Preconstruction activities are expected to begin immediately, with construction to begin in 1Q20, Quanta said, adding that full notice to proceed is expected to occur upon the project’s financial close in the coming months.
In a separate Sept. 10 statement, Wataynikaneyap Power said that the project will reinforce the existing transmission grid to Pickle Lake and will expand grid service north of Pickle Lake and Red Lake to ultimately connect 17 First Nations communities. The company said that Valard was selected to design, procure materials and equipment for, as well as build the 1,800 kilometers of transmission lines that pertain to Phase 1 and 2 of the project; a formal announcement is expected once financial close is achieved.
According to Wataynikaneyap Power’s website, the Pickle Lake area is currently serviced by the E1C line, which is a radial 115-kV transmission line that is owned and operated by Hydro One. The customers serviced by that line include the three First Nation communities (Slate Falls First Nations, Cat Lake First Nation, Mishkeegogamang First Nation), the Town of Pickle Lake and Goldcorp’s Musselwhite Mine, via the privately owned and operated M1M transmission line, the site noted. The E1C line is more than 70 years old, operated at capacity, and is susceptible to frequent and prolonged outages, according to the site.

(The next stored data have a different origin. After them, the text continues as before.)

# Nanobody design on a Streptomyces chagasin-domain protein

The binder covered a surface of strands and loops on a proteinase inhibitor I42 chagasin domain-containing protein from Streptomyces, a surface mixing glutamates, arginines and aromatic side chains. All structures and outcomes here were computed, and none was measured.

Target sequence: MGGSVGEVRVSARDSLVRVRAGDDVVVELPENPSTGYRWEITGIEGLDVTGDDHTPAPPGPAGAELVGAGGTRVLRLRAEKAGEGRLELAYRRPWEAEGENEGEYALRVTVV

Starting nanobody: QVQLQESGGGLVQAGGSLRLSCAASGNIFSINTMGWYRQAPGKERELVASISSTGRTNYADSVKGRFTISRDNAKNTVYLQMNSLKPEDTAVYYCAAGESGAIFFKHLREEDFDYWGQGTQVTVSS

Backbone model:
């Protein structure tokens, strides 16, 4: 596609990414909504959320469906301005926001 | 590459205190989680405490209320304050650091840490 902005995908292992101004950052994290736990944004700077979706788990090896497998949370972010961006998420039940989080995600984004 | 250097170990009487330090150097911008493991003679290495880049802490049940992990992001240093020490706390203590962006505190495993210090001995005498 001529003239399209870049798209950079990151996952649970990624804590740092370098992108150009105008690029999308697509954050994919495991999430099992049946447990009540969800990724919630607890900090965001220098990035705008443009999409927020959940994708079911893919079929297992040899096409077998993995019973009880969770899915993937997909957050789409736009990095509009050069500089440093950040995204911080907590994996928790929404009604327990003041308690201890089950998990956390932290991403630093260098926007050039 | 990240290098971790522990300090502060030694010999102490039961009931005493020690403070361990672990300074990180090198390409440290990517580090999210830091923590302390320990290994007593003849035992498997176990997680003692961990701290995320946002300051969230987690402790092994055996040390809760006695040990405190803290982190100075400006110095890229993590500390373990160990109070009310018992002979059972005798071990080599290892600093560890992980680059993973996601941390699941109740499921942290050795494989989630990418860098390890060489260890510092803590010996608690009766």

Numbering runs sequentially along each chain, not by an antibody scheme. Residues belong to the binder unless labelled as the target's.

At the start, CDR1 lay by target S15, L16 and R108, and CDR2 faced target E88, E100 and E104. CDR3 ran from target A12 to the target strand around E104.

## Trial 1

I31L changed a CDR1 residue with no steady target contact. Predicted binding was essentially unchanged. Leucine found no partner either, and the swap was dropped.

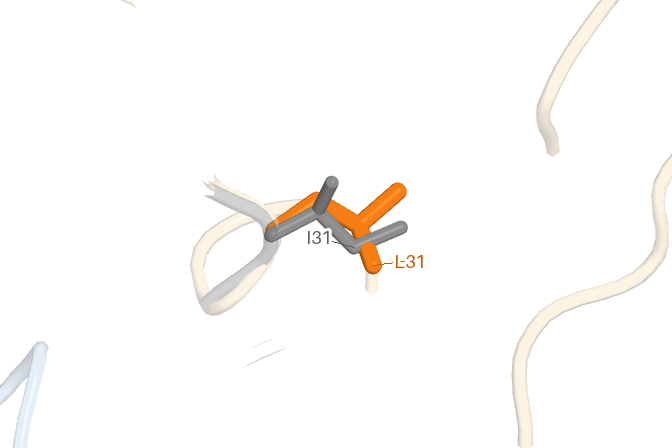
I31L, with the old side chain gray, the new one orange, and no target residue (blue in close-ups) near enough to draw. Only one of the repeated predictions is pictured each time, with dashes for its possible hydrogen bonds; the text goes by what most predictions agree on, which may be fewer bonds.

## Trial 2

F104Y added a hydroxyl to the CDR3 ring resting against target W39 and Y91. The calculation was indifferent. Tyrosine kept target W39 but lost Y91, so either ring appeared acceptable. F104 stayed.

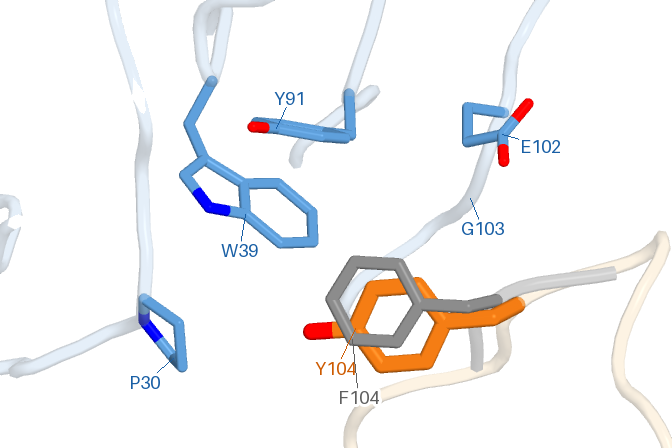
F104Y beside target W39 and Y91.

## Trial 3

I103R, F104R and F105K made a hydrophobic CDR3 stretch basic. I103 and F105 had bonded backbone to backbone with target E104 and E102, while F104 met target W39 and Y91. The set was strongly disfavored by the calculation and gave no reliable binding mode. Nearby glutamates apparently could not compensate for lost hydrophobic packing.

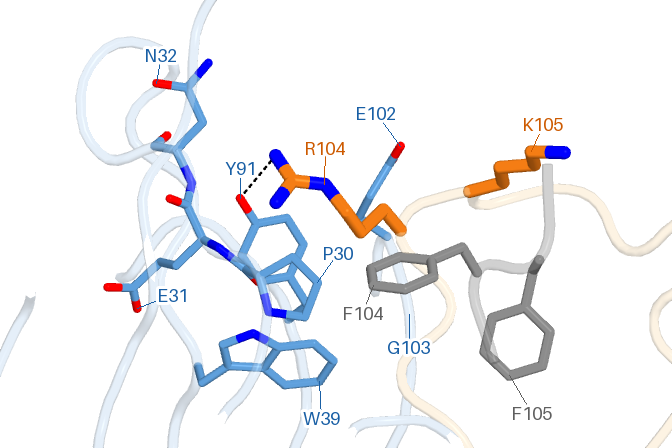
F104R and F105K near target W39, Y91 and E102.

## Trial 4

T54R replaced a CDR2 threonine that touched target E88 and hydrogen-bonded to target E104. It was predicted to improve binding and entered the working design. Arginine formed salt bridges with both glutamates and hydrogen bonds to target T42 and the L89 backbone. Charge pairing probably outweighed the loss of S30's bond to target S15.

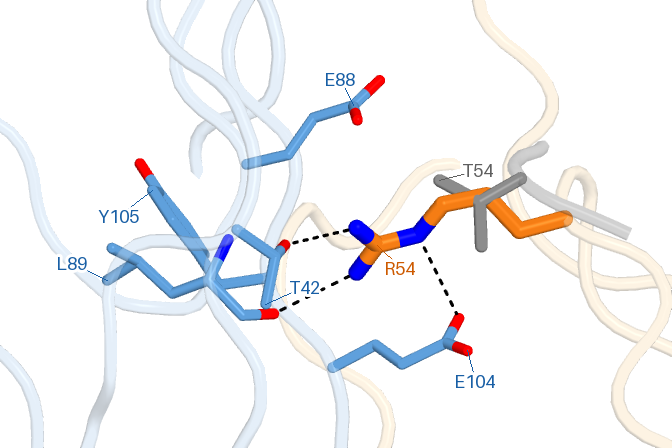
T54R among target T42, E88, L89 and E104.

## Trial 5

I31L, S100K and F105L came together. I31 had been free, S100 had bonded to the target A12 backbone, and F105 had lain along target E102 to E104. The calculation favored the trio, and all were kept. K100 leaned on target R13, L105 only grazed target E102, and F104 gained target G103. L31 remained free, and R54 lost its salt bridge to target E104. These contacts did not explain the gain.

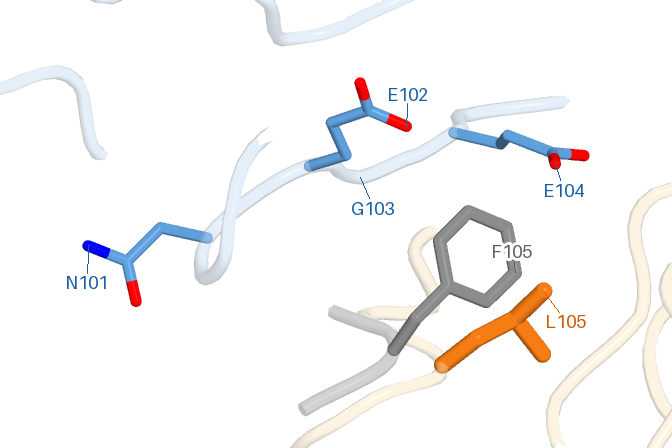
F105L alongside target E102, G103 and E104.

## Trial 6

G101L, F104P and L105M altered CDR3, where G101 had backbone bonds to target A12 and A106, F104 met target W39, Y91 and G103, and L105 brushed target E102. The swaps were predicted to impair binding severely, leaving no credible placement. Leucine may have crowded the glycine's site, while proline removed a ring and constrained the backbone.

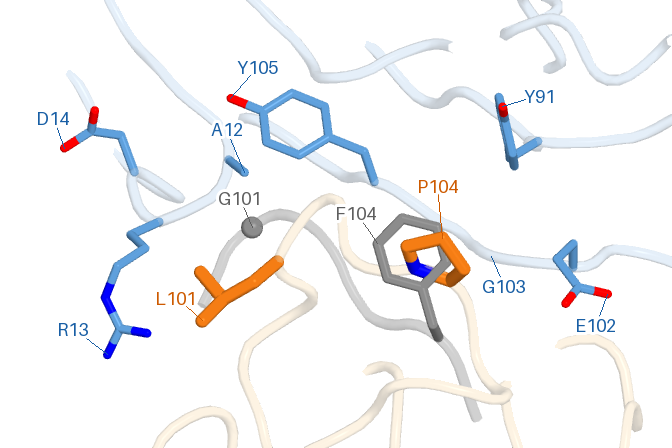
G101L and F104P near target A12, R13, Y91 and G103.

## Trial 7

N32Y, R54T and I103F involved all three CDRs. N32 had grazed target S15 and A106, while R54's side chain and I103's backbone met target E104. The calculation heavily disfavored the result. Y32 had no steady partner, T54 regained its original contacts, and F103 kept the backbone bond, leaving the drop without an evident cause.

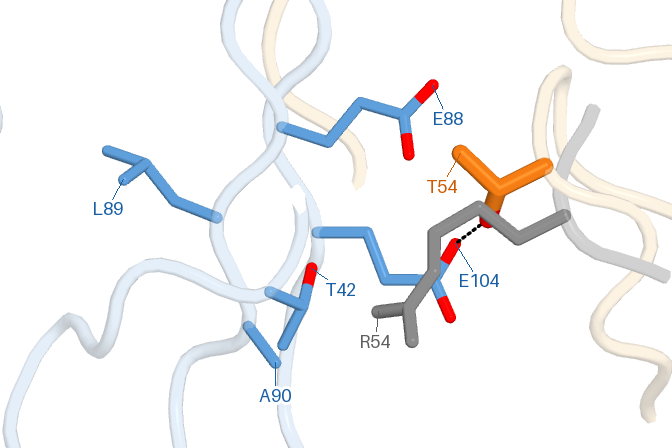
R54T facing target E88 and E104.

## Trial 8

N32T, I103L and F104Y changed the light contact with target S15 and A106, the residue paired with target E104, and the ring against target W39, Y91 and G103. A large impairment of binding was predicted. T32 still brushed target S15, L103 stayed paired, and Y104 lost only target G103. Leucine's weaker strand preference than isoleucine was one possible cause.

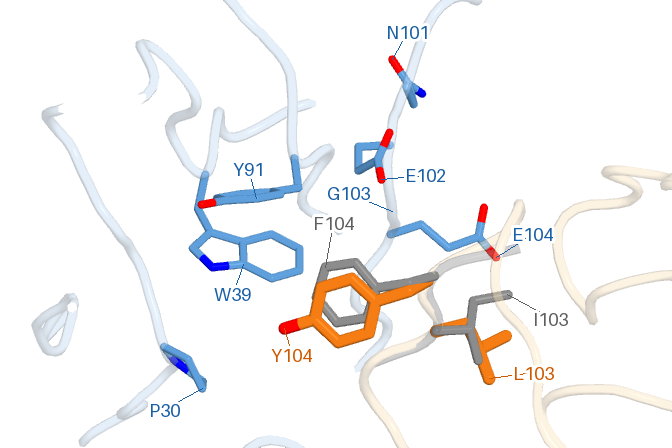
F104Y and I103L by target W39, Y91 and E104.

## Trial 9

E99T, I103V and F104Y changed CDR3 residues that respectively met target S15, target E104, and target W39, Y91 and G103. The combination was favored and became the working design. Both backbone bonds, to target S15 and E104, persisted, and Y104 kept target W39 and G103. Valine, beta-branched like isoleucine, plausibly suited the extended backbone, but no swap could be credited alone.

Of Phase 1 of the project, site noted that the line will be designed to operate as a 230-kV AC single circuit, a 230/115-kV autotransformer, related switching facilities and the necessary voltage control devices, leaving the option to operate the transmission line at 115 kV.
Phase 1 includes such components as an overhead, alternating current transmission line and associated components that will be located within a two-kilometer-wide corridor about 300 km in length, as well as a connection facility to serve as a connection between the project transmission line and an existing 230-kV line owned and operated by Hydro One, the site said. As part of Phase 1, a transformer station and ancillary components is proposed at Pickle Lake to provide for connection and switching of the 115-kV alternating current transmission line to existing Hydro One and the Musselwhite Mine transmission lines, the site said.
Phase 2 of the project includes such components as overhead 115-kV and 44-kV transmission lines for two subsystems, north of Pickle Lake and Red Lake, and associated components that will be located within a two-kilometer-wide corridor, as well as distribution stations located in or near each First Nation community, with new connections to the existing distribution facilities, the site said.